At the post-match press conference following the 2012 All-Ireland Senior Football Championship Final Jim McGuinness declined to answer questions until Bogue was ejected. When Bogue was removed from the room McGuinness explained,
There was a book written. There were a lot of untruths in the book. There was a lot of things said about me. I've never broken court on it since the whole thing happened. I've held my dignity. I've let myself be castigated. And I done that because I gave somebody an agreement that I wouldn't break my court on it. There were a lot of things said in the book that were incorrect and untrue, some of it possibly lies about me personally and about some of my players. It was all-out attack for a couple of months on my character.
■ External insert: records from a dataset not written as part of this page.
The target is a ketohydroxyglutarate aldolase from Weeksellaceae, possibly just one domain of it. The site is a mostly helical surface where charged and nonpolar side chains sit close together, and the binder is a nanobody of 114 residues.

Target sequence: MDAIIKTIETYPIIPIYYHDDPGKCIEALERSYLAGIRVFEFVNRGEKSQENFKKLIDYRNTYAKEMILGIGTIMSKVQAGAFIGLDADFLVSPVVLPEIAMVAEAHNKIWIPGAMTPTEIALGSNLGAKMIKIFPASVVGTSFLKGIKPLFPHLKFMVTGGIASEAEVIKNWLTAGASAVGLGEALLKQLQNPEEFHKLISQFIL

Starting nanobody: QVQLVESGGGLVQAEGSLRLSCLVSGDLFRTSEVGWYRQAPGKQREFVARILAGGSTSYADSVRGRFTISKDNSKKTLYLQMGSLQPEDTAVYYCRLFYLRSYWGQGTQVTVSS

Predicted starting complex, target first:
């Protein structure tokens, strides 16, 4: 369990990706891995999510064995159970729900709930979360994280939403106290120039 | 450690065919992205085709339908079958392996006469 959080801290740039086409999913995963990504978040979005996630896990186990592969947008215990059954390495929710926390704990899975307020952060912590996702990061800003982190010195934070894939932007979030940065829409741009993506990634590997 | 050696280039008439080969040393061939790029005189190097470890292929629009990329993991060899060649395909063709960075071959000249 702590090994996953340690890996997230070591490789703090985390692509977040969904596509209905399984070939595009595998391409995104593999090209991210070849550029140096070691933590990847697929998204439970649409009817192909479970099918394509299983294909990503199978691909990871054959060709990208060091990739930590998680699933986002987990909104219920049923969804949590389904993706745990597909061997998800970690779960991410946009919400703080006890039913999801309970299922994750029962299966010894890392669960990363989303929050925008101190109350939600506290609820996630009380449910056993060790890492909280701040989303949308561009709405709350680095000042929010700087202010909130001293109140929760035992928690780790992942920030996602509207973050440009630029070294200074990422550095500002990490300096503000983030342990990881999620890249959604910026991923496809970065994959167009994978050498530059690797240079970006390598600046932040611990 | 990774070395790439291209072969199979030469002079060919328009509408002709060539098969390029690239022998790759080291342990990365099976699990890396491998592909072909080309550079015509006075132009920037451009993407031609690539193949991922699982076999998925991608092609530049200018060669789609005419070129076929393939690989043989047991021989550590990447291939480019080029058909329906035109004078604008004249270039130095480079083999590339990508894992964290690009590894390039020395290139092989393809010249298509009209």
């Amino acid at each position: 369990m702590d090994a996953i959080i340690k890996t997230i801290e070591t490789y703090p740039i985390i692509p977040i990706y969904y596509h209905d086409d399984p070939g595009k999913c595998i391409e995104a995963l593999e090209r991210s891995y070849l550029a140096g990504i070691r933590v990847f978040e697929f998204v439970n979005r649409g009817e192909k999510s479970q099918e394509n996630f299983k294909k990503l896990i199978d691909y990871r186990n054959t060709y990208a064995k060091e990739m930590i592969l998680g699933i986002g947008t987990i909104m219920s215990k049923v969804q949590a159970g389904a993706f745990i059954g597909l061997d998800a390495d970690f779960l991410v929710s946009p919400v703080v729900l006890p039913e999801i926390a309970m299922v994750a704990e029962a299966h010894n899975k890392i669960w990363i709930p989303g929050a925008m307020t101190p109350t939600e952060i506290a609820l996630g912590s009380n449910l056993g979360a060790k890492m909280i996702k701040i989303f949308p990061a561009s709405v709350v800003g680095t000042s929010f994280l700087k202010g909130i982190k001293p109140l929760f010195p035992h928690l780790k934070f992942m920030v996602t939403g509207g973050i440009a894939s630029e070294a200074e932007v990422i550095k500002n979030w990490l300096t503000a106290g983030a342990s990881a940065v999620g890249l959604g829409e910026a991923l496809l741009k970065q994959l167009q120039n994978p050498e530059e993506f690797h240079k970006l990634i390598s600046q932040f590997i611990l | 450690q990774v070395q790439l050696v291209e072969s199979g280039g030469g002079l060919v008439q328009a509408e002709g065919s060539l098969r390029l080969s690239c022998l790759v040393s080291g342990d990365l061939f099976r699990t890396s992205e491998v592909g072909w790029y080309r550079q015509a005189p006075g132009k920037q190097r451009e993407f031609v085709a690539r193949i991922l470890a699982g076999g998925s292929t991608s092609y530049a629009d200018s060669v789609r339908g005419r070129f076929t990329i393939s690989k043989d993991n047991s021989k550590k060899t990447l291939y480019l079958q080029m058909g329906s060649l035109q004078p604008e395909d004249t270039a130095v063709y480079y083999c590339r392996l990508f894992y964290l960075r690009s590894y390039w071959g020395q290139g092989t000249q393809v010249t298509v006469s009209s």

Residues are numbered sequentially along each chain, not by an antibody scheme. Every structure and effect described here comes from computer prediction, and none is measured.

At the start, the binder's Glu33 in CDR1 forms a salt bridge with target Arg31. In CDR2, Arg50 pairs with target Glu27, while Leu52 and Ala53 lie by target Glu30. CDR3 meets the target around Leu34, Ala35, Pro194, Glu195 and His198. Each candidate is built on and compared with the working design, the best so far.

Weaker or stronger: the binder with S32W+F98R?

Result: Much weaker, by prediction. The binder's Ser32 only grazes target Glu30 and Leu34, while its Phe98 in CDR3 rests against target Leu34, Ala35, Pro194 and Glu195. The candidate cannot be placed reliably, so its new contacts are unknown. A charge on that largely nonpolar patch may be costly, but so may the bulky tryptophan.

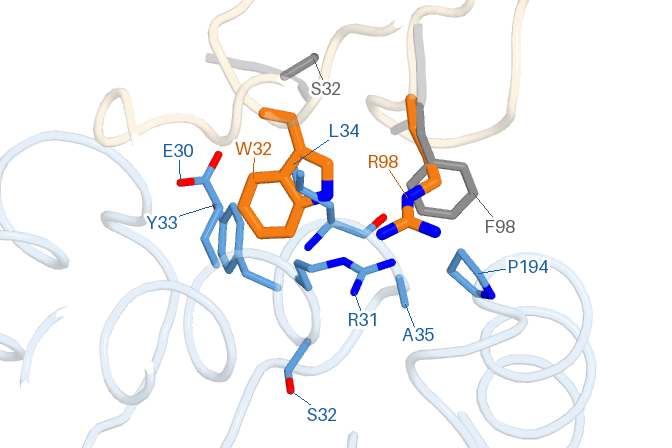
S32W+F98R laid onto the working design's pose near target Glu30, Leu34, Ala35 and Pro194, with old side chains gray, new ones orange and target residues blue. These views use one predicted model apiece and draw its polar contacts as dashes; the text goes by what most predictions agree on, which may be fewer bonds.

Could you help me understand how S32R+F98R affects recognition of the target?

I know what I've done, I know what I've coached, I know what I am as a person. And that's the situation. So I'm not going to let somebody sit in a room and fill their pages tomorrow on the back of what we done today when they in their wisdom degraded me as a person and some of my players.

Bogue has since responded with a public statement stating that although he holds no issue with McGuinness he would like to hear what he has taken issue with as no specific details were put forward by the Donegal man. He stands by his book and believes that he has no case to answer.